Qiang Liu of the University of California, Irvine will speak on "Reasoning and Decisions in High Dimensions -- A Unified Approach"
Probabilistic graphical models such as Markov random fields, Bayesian networks, and decision networks (a.k.a. influence diagrams) provide one of the most powerful frameworks for representing and exploiting dependence structures of high dimensional variables. The last two decades have witnessed significant improvements in basic inference tasks on graphical models, including combinatorial optimization and marginalization (e.g., computing data likelihoods or probabilities of evidence), particularly based on variational inference algorithms. However, modern machine learning applications increasingly require more challenging inference tasks, such as robust combinatorial optimization with missing information or latent variables, stochastic programming and decision making in single or muti-agent systems. These problems are notoriously challenging: they require both optimizing over large numbers of decision variables and averaging over random variables, in either simultaneous or sequential environments.

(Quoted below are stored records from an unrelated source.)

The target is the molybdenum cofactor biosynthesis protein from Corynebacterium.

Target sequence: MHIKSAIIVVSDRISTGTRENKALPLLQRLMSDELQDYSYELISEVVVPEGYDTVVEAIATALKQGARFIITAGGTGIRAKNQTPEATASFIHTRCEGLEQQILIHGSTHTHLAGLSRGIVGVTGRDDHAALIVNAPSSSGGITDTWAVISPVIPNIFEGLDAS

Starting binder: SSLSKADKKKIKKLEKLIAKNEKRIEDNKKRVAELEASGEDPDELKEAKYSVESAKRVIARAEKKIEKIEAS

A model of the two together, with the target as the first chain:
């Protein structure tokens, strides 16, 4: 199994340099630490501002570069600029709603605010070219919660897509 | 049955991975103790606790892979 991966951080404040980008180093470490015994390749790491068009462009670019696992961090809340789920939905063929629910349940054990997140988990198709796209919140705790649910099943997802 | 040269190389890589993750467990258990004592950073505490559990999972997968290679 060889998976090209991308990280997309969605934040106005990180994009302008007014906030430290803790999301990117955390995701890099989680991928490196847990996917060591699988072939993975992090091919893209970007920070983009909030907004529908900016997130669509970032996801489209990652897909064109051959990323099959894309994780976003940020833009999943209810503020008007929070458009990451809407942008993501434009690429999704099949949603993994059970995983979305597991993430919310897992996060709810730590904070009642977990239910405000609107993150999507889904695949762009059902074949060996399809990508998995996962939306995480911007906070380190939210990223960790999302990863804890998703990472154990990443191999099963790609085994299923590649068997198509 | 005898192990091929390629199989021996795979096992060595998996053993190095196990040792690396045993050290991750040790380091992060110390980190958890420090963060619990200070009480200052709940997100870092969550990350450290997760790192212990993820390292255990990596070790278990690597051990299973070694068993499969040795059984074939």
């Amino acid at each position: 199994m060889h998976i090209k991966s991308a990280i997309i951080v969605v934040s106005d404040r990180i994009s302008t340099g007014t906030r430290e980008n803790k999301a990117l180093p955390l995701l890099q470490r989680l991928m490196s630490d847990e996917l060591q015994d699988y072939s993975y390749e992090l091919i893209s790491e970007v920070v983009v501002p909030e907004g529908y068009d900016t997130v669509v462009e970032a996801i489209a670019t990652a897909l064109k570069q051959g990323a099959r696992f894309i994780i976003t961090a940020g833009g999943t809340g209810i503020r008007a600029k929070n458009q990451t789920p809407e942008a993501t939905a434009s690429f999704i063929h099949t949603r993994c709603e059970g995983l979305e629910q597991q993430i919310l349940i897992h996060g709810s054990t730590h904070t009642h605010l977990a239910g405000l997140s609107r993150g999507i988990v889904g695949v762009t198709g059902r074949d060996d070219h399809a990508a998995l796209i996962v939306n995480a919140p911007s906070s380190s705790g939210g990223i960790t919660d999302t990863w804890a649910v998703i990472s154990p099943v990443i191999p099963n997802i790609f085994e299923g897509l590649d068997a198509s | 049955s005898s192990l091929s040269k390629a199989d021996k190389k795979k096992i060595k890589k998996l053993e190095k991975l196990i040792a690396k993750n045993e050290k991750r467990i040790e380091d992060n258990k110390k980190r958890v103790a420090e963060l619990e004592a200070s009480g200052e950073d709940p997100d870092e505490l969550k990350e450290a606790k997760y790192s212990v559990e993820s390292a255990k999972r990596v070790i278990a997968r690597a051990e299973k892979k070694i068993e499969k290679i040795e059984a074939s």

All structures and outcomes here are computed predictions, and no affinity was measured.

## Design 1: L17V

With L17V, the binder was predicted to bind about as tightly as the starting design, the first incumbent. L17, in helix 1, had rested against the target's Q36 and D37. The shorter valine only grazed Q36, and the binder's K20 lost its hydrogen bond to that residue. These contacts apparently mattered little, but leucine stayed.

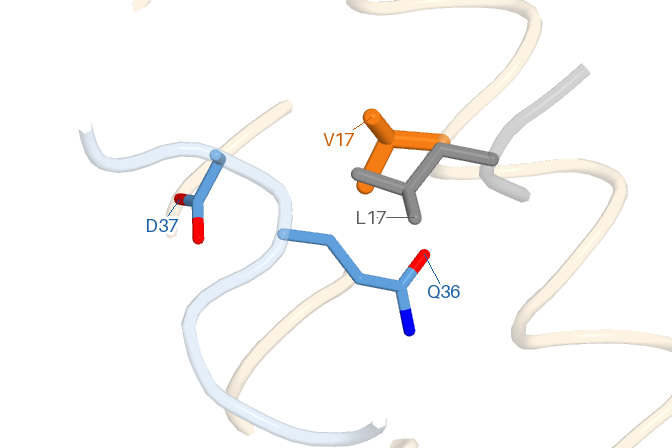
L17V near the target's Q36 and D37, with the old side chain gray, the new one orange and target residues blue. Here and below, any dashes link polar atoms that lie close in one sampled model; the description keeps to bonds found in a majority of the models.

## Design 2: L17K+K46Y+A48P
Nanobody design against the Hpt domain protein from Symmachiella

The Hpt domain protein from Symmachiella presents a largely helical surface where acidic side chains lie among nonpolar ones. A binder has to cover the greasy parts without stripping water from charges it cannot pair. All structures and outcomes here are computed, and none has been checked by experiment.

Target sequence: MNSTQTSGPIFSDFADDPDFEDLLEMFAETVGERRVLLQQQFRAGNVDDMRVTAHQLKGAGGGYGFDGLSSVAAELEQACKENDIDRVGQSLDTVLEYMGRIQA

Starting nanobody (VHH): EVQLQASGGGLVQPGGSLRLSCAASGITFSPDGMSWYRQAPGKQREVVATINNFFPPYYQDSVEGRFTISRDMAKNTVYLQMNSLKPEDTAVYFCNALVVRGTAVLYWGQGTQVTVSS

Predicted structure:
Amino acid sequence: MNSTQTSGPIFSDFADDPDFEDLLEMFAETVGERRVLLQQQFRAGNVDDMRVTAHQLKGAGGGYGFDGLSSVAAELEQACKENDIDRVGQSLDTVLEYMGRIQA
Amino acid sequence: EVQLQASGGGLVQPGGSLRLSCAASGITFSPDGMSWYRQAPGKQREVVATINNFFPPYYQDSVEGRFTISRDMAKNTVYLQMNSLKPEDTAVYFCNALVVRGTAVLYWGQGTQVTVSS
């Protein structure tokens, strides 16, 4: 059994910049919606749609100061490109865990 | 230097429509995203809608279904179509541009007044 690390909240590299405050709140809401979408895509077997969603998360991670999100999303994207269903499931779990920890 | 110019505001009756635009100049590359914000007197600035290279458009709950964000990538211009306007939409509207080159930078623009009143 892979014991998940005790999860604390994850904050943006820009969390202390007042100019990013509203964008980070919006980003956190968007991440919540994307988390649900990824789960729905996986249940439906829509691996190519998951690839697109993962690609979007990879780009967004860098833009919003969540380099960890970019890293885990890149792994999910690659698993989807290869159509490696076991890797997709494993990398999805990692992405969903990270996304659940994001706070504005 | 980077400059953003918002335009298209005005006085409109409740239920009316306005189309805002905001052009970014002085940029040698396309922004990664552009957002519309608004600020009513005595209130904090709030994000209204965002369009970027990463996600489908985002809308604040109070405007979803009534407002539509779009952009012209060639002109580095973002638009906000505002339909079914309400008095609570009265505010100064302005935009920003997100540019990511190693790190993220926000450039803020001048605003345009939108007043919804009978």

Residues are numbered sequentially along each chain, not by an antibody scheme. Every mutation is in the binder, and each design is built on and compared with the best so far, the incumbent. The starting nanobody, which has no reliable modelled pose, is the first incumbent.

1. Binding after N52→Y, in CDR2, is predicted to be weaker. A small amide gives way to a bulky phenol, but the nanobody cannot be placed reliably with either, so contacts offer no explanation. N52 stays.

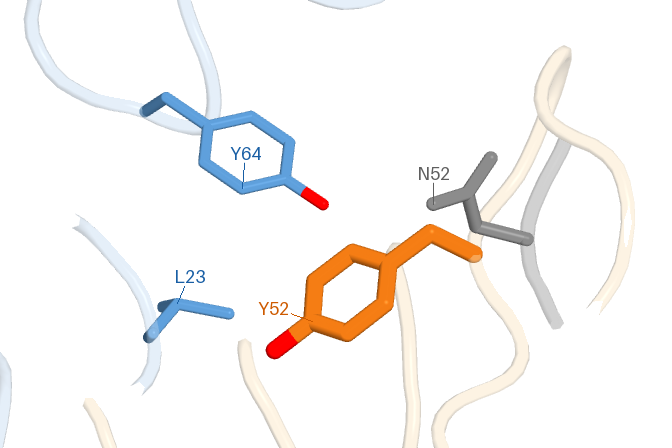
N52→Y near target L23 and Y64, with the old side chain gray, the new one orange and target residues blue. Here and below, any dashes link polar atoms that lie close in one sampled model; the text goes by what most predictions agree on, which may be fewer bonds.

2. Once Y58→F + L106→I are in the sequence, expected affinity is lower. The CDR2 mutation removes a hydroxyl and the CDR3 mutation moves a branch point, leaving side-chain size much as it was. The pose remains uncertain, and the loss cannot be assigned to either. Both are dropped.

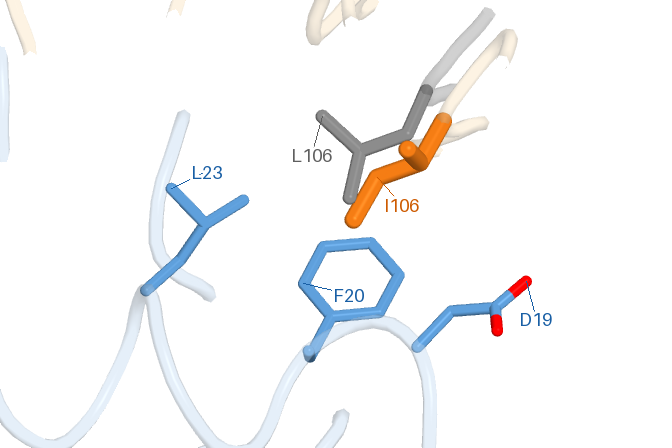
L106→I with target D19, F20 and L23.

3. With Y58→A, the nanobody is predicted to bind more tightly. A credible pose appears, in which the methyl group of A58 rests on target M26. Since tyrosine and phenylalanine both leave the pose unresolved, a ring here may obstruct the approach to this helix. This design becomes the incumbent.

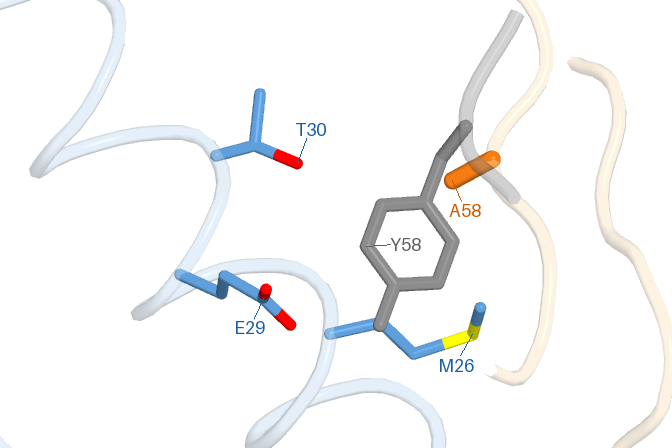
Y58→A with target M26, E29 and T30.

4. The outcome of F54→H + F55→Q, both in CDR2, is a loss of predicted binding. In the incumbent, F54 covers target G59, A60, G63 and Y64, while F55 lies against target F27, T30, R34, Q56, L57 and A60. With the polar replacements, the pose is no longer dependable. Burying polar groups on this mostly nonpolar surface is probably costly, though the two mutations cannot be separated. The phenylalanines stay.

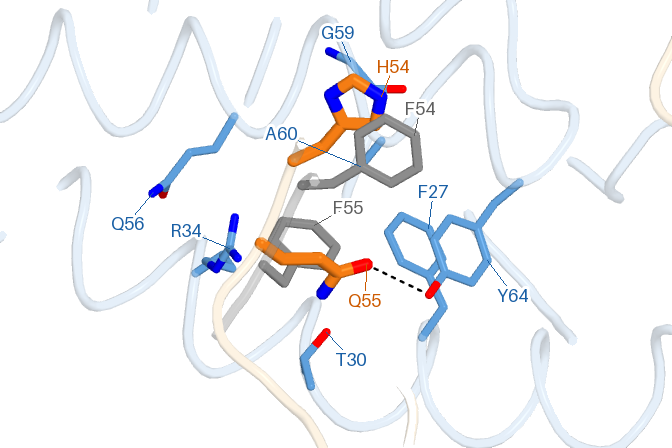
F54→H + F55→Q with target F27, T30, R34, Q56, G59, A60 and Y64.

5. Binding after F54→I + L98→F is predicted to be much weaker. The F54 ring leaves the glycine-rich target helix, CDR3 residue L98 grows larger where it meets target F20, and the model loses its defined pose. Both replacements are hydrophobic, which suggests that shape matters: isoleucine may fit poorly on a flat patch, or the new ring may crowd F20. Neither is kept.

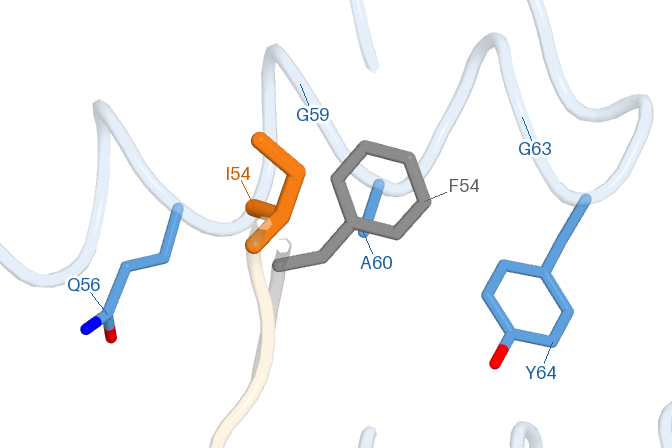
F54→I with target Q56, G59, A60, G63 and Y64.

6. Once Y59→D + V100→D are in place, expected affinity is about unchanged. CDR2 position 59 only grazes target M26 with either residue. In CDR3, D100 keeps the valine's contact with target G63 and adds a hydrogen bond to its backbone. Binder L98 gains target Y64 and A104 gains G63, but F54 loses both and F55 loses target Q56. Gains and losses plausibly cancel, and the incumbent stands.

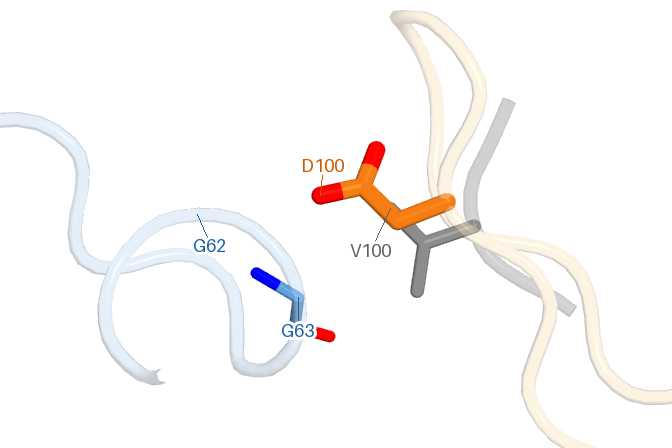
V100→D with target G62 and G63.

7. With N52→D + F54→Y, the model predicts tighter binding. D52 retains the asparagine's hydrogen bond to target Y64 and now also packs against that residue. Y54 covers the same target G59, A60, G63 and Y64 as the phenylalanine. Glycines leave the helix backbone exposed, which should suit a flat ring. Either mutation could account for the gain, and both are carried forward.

In this talk, I present a unified variational representation for all of these problems, providing a broad and powerful framework for deriving new classes of efficient exact or approximate algorithms. In particular, I describe a class of "message-passing" style algorithms that are simple, fast and nicely amenable to parallel or distributed computation. We show that our algorithms significantly outperform earlier algorithms both in terms of empirical results and theoretical guarantees.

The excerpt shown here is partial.